PROBLEM STATEMENT: When you copy the data, keep every line exactly as written and skip the pictures.
Start of INPUT MATERIAL
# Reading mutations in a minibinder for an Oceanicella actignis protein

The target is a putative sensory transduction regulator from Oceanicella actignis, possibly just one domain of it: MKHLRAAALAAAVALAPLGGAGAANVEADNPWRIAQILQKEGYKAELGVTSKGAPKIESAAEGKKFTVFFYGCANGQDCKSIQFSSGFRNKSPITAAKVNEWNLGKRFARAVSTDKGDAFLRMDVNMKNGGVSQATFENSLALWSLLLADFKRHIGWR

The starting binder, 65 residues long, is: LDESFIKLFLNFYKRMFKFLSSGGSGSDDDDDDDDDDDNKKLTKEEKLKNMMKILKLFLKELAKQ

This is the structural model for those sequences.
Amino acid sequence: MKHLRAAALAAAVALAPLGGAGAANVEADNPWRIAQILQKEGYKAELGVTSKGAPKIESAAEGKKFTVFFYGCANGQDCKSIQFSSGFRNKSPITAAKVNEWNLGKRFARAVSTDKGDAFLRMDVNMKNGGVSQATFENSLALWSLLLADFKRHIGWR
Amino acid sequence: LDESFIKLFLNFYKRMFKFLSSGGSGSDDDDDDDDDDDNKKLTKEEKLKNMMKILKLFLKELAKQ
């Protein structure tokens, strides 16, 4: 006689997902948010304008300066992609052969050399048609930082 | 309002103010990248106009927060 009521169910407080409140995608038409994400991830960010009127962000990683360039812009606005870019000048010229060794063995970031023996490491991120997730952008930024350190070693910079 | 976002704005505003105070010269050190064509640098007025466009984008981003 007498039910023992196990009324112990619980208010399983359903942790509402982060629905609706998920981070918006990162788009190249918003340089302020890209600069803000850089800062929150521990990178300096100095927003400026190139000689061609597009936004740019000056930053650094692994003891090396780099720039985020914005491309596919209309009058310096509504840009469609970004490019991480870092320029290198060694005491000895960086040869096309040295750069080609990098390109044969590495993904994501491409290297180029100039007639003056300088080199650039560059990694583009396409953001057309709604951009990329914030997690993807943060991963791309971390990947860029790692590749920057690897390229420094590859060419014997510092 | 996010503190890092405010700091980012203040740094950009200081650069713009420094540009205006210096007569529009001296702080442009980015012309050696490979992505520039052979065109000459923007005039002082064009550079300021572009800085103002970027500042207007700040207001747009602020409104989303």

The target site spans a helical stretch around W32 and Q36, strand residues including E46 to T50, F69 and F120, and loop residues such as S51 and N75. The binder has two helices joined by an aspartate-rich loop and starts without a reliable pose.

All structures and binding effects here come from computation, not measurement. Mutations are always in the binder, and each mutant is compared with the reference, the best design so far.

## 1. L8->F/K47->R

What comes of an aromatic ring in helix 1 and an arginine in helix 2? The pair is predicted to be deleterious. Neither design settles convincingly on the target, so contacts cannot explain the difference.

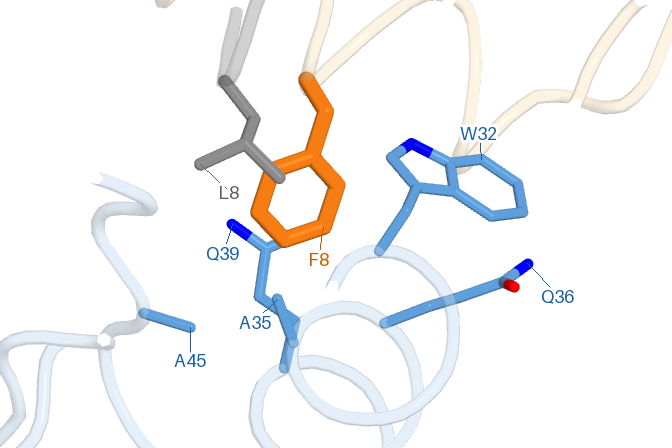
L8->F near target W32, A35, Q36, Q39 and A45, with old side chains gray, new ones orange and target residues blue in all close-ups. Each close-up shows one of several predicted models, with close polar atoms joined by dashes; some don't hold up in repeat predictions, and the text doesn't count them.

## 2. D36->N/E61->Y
End of INPUT MATERIAL
RESPONSE FOR THIS EXERCISE:
# Reading mutations in a minibinder for an Oceanicella actignis protein

The target is a putative sensory transduction regulator from Oceanicella actignis, possibly just one domain of it: MKHLRAAALAAAVALAPLGGAGAANVEADNPWRIAQILQKEGYKAELGVTSKGAPKIESAAEGKKFTVFFYGCANGQDCKSIQFSSGFRNKSPITAAKVNEWNLGKRFARAVSTDKGDAFLRMDVNMKNGGVSQATFENSLALWSLLLADFKRHIGWR

The starting binder, 65 residues long, is: LDESFIKLFLNFYKRMFKFLSSGGSGSDDDDDDDDDDDNKKLTKEEKLKNMMKILKLFLKELAKQ

This is the structural model for those sequences.
Amino acid sequence: MKHLRAAALAAAVALAPLGGAGAANVEADNPWRIAQILQKEGYKAELGVTSKGAPKIESAAEGKKFTVFFYGCANGQDCKSIQFSSGFRNKSPITAAKVNEWNLGKRFARAVSTDKGDAFLRMDVNMKNGGVSQATFENSLALWSLLLADFKRHIGWR
Amino acid sequence: LDESFIKLFLNFYKRMFKFLSSGGSGSDDDDDDDDDDDNKKLTKEEKLKNMMKILKLFLKELAKQ
């Protein structure tokens, strides 16, 4: 006689997902948010304008300066992609052969050399048609930082 | 309002103010990248106009927060 009521169910407080409140995608038409994400991830960010009127962000990683360039812009606005870019000048010229060794063995970031023996490491991120997730952008930024350190070693910079 | 976002704005505003105070010269050190064509640098007025466009984008981003 007498039910023992196990009324112990619980208010399983359903942790509402982060629905609706998920981070918006990162788009190249918003340089302020890209600069803000850089800062929150521990990178300096100095927003400026190139000689061609597009936004740019000056930053650094692994003891090396780099720039985020914005491309596919209309009058310096509504840009469609970004490019991480870092320029290198060694005491000895960086040869096309040295750069080609990098390109044969590495993904994501491409290297180029100039007639003056300088080199650039560059990694583009396409953001057309709604951009990329914030997690993807943060991963791309971390990947860029790692590749920057690897390229420094590859060419014997510092 | 996010503190890092405010700091980012203040740094950009200081650069713009420094540009205006210096007569529009001296702080442009980015012309050696490979992505520039052979065109000459923007005039002082064009550079300021572009800085103002970027500042207007700040207001747009602020409104989303």

The target site spans a helical stretch around W32 and Q36, strand residues including E46 to T50, F69 and F120, and loop residues such as S51 and N75. The binder has two helices joined by an aspartate-rich loop and starts without a reliable pose.

All structures and binding effects here come from computation, not measurement. Mutations are always in the binder, and each mutant is compared with the reference, the best design so far.

## 1. L8->F/K47->R

What comes of an aromatic ring in helix 1 and an arginine in helix 2? The pair is predicted to be deleterious. Neither design settles convincingly on the target, so contacts cannot explain the difference.

L8->F near target W32, A35, Q36, Q39 and A45, with old side chains gray, new ones orange and target residues blue in all close-ups. Each close-up shows one of several predicted models, with close polar atoms joined by dashes; some don't hold up in repeat predictions, and the text doesn't count them.

## 2. D36->N/E61->Y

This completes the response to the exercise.